The actual crypto done would depend on the driver being used. It will be important to ensure that the libraries used behind any implemented drivers are actually secure.

Assuming the driver is secure and implements both authentication and encryption, the security of the deployment would be strengthened.

Notifications impact


Other end user impact


Performance Impact

Minimal. The extra encryption will most likely be performed via a C-based python library, so there will be relatively low overhead.

Other deployer impact

First, a deployer would have to choose the driver that he or she wished to use: console_proxy_security_driver = driver_name. Then, the particular driver would be have configuration options under its own section in the configuration file. For instance, the x509/TLS driver would appear as the following:

ca_certificate = /path/to/ca.cert
client_certificate = /path/to/client.cert

Finally, most drivers will require extra setup outside of Nova. For instance, the x509/TLS driver will reqiure generating CA, client, and server certificates, distributing the CA and client certificates, and configuring libvirt to require x509/TLS encryption and authentication when connecting to VNC and SPICE consoles (see References).

Developer impact




Primary assignee:


Other contributors:


Work Items

  1. Implement the base framework for proxying authentication and encryption.

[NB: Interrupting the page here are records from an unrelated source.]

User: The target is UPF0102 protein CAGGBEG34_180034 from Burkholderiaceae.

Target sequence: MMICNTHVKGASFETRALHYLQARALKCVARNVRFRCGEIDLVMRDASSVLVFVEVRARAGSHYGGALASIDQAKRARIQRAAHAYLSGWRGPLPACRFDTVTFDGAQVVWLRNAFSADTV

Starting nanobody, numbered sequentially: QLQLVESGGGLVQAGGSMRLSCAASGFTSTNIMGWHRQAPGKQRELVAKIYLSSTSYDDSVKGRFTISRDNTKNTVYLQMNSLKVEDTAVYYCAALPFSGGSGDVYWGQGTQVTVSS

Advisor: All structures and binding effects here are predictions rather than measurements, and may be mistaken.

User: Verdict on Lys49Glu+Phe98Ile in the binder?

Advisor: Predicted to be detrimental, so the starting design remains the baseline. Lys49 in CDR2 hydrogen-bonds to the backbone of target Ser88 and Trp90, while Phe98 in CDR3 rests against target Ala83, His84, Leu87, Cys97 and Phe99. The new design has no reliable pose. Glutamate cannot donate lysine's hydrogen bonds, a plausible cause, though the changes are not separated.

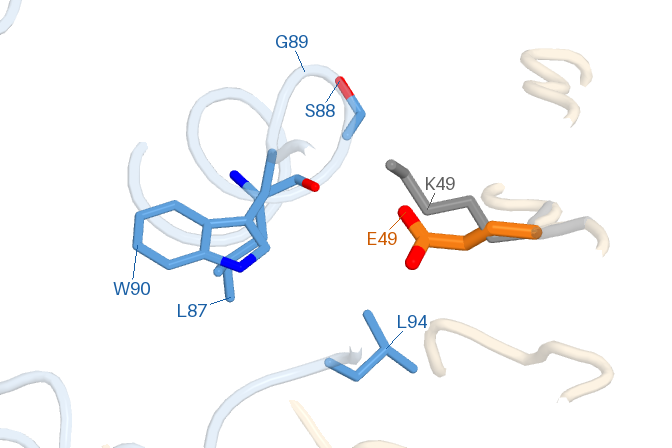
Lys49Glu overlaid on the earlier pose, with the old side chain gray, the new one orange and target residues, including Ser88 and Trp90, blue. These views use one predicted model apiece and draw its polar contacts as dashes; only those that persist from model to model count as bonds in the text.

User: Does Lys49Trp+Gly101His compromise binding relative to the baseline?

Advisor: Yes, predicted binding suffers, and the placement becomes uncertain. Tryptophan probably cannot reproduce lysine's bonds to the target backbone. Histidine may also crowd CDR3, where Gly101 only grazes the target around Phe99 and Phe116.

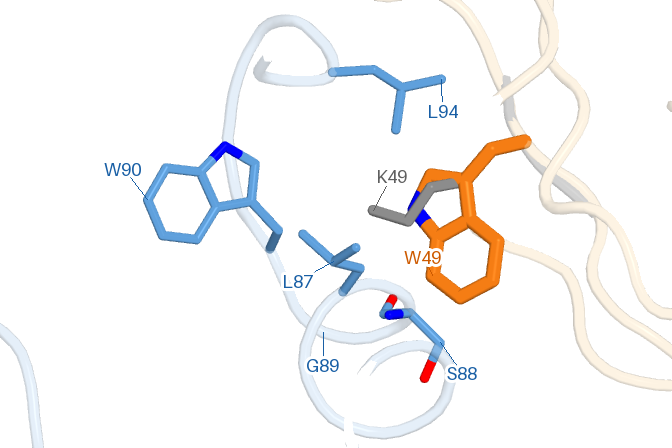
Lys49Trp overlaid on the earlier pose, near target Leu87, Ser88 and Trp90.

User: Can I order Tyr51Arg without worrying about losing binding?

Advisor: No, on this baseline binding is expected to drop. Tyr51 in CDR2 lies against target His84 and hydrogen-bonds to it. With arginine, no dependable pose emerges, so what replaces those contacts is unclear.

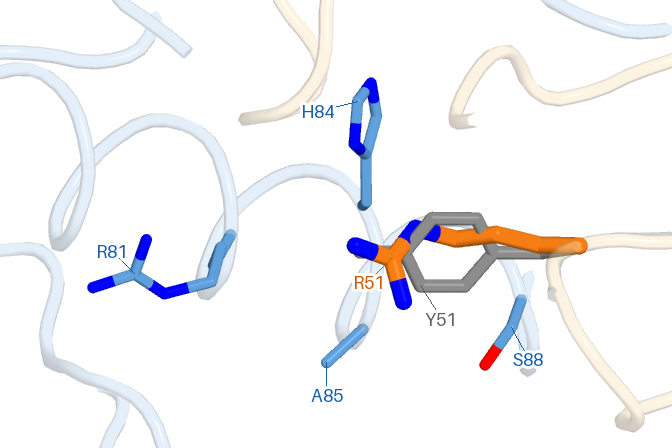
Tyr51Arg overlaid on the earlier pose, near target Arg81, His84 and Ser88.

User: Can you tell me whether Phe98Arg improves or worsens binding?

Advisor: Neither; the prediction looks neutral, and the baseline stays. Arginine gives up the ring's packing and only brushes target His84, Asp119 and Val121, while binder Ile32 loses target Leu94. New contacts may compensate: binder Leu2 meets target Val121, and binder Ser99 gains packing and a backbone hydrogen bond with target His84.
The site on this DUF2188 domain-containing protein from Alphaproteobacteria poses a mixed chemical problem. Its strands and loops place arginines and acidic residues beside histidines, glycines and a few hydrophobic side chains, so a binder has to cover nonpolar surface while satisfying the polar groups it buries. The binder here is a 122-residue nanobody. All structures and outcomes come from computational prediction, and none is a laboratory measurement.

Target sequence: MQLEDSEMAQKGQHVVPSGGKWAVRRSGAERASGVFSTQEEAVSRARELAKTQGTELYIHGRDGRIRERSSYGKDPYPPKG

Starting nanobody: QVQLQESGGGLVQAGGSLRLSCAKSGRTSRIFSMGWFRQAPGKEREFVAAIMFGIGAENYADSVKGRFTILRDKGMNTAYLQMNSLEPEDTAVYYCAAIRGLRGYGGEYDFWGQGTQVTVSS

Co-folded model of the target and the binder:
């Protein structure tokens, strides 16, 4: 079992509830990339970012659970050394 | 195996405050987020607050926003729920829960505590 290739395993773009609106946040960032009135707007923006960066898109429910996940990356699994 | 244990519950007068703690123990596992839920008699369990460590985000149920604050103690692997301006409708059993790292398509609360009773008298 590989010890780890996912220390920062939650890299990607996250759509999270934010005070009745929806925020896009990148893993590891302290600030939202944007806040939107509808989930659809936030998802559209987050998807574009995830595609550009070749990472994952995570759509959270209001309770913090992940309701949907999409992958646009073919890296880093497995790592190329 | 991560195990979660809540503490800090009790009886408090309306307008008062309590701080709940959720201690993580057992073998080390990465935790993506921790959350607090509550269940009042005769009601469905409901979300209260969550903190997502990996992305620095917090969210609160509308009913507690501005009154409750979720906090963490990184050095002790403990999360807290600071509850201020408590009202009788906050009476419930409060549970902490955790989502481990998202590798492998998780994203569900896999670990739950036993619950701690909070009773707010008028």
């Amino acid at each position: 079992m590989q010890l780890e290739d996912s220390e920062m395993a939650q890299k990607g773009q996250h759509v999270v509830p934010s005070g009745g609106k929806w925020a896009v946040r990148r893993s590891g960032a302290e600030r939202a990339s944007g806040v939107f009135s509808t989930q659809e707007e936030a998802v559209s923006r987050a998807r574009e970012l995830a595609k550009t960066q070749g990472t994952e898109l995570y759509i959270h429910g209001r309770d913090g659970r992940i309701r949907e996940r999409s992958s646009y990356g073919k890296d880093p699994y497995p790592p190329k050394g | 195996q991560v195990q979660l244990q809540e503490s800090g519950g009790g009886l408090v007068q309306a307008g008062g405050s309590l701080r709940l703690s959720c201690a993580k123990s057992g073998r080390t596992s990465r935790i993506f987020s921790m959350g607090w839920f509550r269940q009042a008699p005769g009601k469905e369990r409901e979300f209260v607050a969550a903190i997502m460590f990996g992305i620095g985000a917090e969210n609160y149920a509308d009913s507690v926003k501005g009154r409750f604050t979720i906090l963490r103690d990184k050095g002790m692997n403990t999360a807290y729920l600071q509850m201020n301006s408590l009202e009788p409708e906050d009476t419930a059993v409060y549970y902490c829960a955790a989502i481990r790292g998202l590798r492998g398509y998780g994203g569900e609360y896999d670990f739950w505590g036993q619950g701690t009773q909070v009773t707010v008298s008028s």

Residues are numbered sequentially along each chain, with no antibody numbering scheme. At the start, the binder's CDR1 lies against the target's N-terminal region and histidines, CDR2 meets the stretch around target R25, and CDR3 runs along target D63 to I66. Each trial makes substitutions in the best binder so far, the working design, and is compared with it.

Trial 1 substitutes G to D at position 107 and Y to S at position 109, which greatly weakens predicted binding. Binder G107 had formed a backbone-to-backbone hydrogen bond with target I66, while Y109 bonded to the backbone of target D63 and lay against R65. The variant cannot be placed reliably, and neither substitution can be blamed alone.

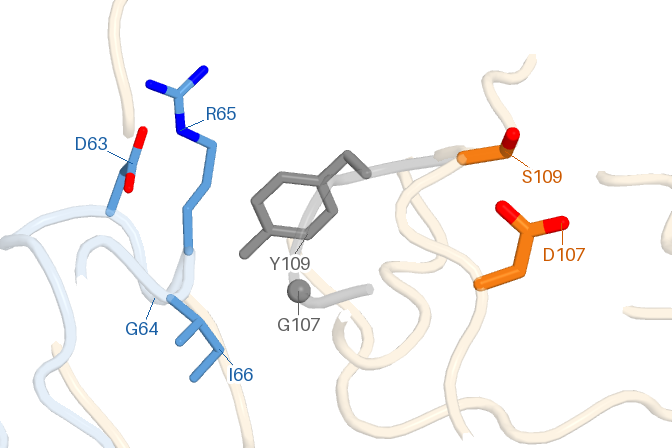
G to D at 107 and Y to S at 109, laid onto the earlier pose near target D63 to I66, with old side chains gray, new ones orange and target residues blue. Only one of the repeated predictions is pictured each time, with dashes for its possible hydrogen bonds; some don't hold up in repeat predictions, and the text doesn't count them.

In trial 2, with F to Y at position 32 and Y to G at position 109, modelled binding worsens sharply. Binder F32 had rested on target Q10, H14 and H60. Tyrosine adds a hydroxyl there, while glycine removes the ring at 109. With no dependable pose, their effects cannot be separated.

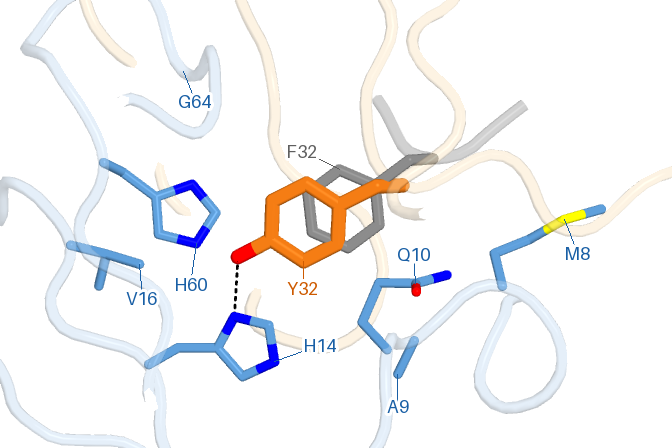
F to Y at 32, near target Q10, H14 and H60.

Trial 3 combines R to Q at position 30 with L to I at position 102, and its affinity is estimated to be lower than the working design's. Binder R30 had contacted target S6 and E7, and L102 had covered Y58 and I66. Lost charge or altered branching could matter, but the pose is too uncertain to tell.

  2. Implement a No-op driver

  3. Implement the basic x509/TLS driver


While individual drivers might introduce new dependencies, the actual framework would not.


We should test that the framework is callable correctly. Additionally, it will be necessary to work with infra to ensure that we can test the actual drivers (for instance, for x509/TLS, we will need to generate certificates, etc).

Documentation Impact

We will need to document the new configuration options, as well as how to generate certificates for the TLS driver (See Other deployer impact).